O Ministério Público pode ajuizar ação civil pública para contestar honorários advocatícios abusivos quando houver pessoas vulneráveis prejudicadas e o caso transcender a esfera dos interesses particulares.
Com esse entendimento, a 3ª Turma do Superior Tribunal de Justiça negou provimento ao recurso especial de um escritório de advocacia que perdeu o direito de cobrar honorários superiores a 30% em causas previdenciárias.
O precedente gerou reação na advocacia.

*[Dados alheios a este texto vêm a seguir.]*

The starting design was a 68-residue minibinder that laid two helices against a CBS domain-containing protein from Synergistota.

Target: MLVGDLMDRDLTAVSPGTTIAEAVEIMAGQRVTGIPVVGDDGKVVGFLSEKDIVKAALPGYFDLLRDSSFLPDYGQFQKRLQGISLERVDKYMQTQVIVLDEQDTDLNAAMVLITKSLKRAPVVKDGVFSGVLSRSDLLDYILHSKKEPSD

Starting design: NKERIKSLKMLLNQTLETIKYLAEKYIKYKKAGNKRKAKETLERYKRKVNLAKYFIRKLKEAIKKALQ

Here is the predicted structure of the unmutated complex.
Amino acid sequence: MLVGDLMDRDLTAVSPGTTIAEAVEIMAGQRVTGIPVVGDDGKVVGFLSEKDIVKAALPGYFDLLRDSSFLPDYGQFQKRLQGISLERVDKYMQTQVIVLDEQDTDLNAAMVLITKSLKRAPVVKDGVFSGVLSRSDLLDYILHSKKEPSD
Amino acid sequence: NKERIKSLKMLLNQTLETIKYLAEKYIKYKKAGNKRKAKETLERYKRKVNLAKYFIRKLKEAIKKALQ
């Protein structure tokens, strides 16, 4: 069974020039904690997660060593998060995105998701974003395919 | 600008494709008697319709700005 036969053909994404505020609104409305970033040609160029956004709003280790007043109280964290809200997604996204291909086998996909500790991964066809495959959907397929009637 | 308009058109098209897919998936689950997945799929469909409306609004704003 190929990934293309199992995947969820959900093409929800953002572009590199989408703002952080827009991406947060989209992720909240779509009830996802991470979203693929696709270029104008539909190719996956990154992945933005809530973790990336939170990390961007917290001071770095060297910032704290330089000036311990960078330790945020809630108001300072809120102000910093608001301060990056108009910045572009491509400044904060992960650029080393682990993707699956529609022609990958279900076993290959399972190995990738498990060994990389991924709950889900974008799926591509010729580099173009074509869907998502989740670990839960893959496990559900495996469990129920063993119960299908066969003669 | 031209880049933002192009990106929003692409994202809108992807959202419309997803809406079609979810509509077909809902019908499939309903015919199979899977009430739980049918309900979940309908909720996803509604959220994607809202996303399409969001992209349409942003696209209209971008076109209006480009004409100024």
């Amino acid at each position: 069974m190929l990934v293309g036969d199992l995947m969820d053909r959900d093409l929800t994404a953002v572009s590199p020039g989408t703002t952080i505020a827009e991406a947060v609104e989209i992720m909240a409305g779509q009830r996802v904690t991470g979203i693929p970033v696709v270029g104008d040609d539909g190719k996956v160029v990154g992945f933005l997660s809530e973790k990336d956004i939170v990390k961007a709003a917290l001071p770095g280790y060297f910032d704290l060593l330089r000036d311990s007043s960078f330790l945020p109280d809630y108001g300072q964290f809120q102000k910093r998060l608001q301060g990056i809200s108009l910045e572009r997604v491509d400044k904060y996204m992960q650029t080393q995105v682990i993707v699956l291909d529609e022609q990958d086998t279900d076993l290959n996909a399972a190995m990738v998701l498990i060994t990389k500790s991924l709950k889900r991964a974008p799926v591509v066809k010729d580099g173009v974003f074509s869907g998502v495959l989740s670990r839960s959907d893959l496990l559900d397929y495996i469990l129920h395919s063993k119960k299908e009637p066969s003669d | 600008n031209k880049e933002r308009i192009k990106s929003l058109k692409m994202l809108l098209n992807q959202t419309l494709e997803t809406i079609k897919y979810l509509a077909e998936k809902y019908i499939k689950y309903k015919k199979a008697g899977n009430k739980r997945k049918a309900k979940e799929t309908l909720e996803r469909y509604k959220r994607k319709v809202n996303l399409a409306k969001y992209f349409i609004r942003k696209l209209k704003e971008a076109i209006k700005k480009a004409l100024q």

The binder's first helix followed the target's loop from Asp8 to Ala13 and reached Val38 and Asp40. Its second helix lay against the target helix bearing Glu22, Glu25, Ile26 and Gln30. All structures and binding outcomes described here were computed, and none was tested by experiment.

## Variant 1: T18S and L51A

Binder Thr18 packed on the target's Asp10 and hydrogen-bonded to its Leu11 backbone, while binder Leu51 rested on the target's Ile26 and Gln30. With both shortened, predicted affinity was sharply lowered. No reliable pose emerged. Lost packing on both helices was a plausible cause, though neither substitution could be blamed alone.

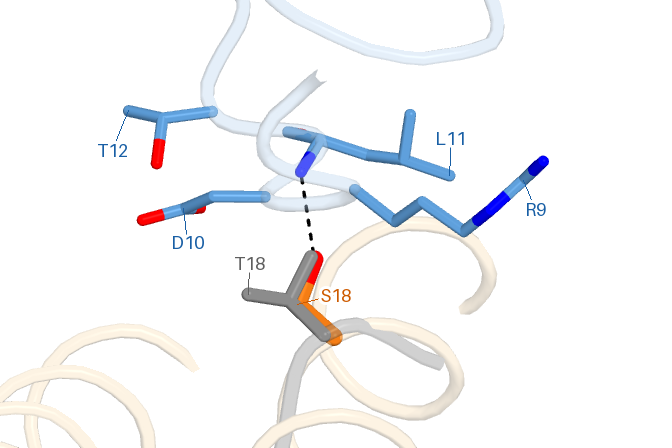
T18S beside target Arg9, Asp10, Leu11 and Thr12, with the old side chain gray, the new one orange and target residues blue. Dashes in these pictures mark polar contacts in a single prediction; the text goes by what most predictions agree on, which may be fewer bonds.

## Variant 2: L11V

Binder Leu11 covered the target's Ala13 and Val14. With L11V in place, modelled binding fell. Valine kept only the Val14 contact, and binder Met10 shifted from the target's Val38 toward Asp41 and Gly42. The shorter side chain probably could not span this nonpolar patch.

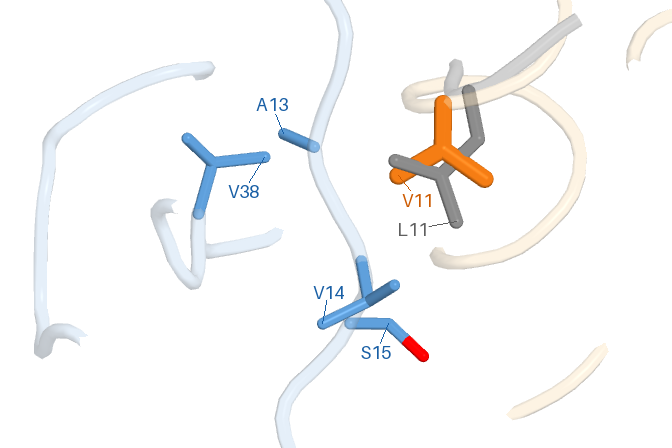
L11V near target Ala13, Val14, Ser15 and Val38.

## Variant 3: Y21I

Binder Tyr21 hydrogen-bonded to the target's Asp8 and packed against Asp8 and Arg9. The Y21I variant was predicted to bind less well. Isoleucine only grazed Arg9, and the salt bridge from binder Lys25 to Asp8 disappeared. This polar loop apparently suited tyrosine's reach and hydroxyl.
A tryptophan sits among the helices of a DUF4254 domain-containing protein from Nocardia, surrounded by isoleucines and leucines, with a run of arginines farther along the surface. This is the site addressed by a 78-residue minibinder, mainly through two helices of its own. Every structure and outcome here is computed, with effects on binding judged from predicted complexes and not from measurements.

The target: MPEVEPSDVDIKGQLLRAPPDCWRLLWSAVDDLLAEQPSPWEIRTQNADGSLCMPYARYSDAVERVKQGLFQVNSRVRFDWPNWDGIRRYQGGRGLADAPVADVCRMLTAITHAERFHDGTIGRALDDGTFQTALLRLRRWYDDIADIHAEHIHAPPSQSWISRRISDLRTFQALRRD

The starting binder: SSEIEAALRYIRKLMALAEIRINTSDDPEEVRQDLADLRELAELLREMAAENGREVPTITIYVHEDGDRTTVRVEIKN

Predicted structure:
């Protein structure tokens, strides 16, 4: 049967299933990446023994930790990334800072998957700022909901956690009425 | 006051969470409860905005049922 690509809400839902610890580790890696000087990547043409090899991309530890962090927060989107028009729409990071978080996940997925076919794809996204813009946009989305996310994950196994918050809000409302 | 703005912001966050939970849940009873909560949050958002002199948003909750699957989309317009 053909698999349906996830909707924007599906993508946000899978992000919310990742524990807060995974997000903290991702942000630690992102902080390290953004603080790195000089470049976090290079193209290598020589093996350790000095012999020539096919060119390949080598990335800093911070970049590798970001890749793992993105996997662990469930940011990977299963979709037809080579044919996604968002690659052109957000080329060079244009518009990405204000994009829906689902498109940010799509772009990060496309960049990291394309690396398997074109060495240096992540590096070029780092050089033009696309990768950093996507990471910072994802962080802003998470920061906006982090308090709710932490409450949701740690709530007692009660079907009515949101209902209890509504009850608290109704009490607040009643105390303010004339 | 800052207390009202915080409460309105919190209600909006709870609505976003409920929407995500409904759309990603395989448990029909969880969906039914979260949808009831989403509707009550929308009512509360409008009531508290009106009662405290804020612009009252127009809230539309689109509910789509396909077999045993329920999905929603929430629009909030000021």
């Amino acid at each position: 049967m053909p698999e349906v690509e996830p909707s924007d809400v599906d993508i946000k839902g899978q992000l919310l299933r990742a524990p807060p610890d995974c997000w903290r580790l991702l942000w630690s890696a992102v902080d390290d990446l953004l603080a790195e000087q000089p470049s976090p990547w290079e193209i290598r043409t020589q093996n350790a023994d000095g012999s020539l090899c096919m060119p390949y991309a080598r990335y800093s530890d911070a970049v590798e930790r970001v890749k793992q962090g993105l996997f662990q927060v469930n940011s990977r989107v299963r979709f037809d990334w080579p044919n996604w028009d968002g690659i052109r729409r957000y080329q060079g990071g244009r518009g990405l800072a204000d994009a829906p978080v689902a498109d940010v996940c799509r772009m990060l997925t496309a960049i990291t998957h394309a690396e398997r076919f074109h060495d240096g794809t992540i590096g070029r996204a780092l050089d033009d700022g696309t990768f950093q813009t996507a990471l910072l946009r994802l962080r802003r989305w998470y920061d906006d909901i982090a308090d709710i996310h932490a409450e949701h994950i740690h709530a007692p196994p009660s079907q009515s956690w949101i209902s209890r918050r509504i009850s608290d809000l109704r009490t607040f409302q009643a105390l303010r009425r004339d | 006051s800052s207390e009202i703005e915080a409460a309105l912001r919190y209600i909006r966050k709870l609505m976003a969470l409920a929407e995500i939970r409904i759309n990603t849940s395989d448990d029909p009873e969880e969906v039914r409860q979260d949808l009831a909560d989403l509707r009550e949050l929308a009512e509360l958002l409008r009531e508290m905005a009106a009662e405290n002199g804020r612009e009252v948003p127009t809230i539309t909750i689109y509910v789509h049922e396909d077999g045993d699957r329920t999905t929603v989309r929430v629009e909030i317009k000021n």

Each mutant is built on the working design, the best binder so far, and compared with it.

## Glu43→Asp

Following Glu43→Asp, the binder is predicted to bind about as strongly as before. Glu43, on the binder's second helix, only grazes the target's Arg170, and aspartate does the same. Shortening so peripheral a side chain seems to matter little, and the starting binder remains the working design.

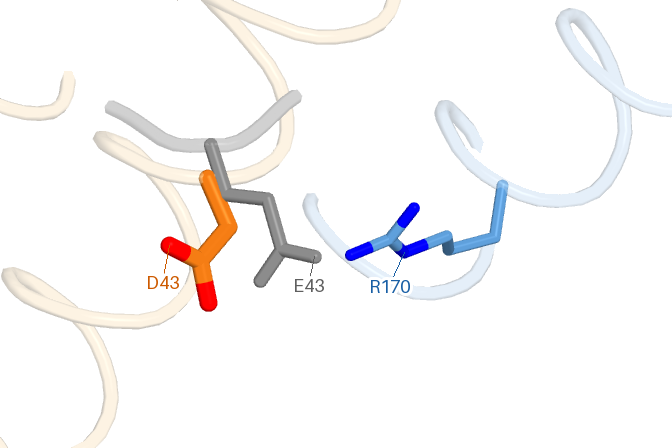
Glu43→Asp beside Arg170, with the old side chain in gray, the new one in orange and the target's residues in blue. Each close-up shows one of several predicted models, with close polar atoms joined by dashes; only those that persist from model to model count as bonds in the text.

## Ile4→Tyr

Dias depois do julgamento, a seccional cearense da Ordem dos Advogados do Brasil (OAB) enviou ao Conselho Federal da entidade um ofício solicitando atuação para que somente a OAB possa discutir o tema dos honorários.
“Os honorários são absolutamente individualizáveis e determináveis em um processo, não sendo possível seu tratamento como direitos difusos, coletivos ou individuais homogêneos”, afirmou Erinaldo Dantas, presidente da OAB-CE.
Litigância predatória
O caso julgado se insere no polêmico tema da litigância predatória da advocacia, que também está sendo enfrentado pelo STJ, na Corte Especial.
O escritório em questão se tornou alvo do MP porque, segundo o órgão, criou um esquema de captação e cobrança abusivas de serviços de idosos beneficiários da Previdência Social.
As diversas ações ajuizadas foram em favor de pessoas vulneráveis, em regra sobre benefícios rurais de pensão e aposentadoria, com previsão de pagamento aos advogados de valores superiores a 30% das verbas retroativas a receber.
O esquema contava também com participação da Câmara dos Vereadores local, já que os advogados eram indicados pelo presidente da casa legislativa e usavam suas instalações para se reunir com os potenciais clientes.
Ou seja, quem procurava um agente público acabava direcionado para advogados particulares. A instâncias ordinárias reconheceram o abuso e condenaram o escritório.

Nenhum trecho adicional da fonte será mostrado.